Auf die Erfolge der Pallottiner in Madurai, im indischen Bundesstaat Tamil Nadu, kann er zu Recht stolz sein: „Heute arbeitet kein Kind im Steinbruch. Die armen Familien – auch Eltern, die heute noch im Steinbruch arbeiten – schicken ihre Kinder auf unsere Schulen. Am Anfang werden die Kinder in unserem Kindergarten gefördert, dann in der Grundschule und später ist sogar ein Abiturabschluss möglich. Vier Jahrgänge konnten an unserem Gymnasium bereits ihren höheren Abschluss machen. Die Eltern sind stolz auf ihre Kinder, die Englisch sprechen können und eine Schuluniform besitzen. Das war nicht immer so. Wir mussten am Anfang viel Überzeugungsarbeit leisten, da die Angehörigen der unteren Kasten dachten, Bildung sei nur etwas für Reiche bzw. nur für höhere Kasten.“

The missing girls
Ein grausames Phänomen, das den Pallottinern früher großes Kopfzerbrechen bereitet hat, gibt es in der Region um Madurai Gott sei Dank auch nicht mehr. Nach der Geburt wurden von den Familien viele Mädchen getötet. In den ersten Grundschulklassen waren es 20 Jungen und höchstens 10 Mädchen. Dafür war die Region damals berüchtigt. Die Mitbrüder redeten mit den Familien, schickten Frauen als Beraterinnen in die Dörfer, präsentierten die Themen bei Schulveranstaltungen auf der Bühne. Gleichzeitig wurden die Gesetze strenger. Beispielsweise ist es Ärztinnen bei Strafandrohung verboten, den Eltern bei Ultraschalluntersuchungen zu verraten, welches Geschlecht ihr Kind haben wird. Heute ist der Anteil von Jungen und Mädchen an den Schulen der Pallottiner ausgeglichen.

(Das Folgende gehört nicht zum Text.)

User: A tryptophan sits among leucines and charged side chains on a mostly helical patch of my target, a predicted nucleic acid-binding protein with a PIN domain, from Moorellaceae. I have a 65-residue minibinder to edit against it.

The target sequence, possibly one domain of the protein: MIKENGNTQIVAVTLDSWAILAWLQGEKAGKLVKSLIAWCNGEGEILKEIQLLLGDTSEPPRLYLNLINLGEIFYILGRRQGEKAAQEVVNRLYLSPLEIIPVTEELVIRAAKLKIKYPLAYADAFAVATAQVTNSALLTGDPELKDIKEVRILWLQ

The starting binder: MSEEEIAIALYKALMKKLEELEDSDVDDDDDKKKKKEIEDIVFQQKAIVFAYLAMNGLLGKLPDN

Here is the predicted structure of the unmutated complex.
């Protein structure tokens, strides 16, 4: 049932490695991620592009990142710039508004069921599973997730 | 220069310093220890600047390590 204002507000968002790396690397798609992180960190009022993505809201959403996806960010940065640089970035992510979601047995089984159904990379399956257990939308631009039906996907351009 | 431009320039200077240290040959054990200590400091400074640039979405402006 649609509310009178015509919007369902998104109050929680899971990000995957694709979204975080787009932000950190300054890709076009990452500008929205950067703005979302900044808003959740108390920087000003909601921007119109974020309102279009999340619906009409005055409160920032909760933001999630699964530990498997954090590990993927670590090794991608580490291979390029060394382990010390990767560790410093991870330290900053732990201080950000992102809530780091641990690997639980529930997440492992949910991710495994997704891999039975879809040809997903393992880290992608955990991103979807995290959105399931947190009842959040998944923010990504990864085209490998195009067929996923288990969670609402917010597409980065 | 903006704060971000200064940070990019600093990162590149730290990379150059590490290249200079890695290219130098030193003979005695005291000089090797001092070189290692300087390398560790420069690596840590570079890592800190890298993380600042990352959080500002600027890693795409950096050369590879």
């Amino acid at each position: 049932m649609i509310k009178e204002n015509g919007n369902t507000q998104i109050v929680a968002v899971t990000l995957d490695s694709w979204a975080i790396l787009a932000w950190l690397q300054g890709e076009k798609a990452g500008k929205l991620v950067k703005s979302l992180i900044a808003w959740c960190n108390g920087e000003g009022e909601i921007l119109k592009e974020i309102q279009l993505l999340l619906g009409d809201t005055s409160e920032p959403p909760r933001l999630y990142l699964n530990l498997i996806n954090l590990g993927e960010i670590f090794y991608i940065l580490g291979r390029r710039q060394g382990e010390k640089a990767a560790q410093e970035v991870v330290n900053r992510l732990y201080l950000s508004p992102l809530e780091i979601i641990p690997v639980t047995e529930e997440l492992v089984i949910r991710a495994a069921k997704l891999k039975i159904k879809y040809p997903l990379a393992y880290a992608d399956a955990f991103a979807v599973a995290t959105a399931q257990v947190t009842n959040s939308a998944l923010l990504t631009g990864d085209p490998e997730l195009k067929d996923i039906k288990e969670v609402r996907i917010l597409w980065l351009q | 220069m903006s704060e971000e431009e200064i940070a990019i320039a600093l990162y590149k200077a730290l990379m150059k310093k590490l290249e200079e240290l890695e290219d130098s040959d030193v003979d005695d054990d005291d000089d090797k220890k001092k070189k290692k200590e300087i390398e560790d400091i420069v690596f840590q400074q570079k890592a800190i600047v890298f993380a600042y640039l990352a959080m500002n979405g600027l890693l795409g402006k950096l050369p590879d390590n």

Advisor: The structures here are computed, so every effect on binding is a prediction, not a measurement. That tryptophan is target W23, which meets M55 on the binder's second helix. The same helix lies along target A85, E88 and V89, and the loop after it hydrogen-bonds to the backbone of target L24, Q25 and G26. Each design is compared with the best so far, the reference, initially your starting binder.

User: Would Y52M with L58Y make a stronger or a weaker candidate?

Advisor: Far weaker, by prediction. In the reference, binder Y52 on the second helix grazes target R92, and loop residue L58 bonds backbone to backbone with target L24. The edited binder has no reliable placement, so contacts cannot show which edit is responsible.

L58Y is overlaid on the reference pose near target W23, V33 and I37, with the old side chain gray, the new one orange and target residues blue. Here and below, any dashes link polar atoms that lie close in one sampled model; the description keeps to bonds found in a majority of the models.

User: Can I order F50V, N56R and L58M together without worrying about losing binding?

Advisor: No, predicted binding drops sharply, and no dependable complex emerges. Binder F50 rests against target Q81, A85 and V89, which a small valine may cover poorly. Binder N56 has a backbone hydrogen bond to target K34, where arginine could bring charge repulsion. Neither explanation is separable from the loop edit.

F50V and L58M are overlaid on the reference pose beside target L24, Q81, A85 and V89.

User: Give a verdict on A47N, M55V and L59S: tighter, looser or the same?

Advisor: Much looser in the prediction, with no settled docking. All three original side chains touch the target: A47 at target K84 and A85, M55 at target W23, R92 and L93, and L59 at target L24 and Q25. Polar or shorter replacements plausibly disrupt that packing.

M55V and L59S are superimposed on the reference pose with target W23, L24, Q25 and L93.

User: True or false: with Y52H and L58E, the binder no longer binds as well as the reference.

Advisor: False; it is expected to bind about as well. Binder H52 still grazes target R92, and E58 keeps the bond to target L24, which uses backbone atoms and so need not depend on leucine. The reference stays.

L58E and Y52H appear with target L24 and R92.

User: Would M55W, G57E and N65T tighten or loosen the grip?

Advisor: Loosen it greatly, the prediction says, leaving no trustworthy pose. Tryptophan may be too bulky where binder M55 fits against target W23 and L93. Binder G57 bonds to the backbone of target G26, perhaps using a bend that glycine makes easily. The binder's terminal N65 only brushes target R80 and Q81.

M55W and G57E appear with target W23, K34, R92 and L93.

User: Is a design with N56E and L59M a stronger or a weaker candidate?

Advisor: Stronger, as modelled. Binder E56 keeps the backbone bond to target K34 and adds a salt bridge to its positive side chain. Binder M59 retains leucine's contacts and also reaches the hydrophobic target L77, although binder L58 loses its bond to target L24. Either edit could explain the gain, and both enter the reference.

Kinderehen gibt es nicht mehr
Heute gehen auch die Mädchen der armen Familien in die Schule und werden nicht schon nach der ersten Monatsblutung verheiratet. Trotzdem werden Mädchen für europäische Verhältnisse manchmal sehr jung schwanger und haben daher keinen Schulabschluss oder keine Ausbildung. „Wir bieten jungen Frauen in unserer Nähschule eine Ausbildung zur Näherin, damit Sie ein eigenes Einkommen erzielen können. Auch die Erstausstattung für ihr kleines ‚Start-up‘ bekommen sie von uns“, erzählt Pater Emmanuel stolz. Da die Regierung jüngst angeordnet hat, dass außerschulische Aktivitäten nicht mehr in Schulräumen stattfinden dürfen, baut die kleine Gemeinschaft jetzt nebenan einen eigenen Saal für die Frauen, die mittlerweile auch aus der weiteren Umgebung zu den Pallottinern kommen.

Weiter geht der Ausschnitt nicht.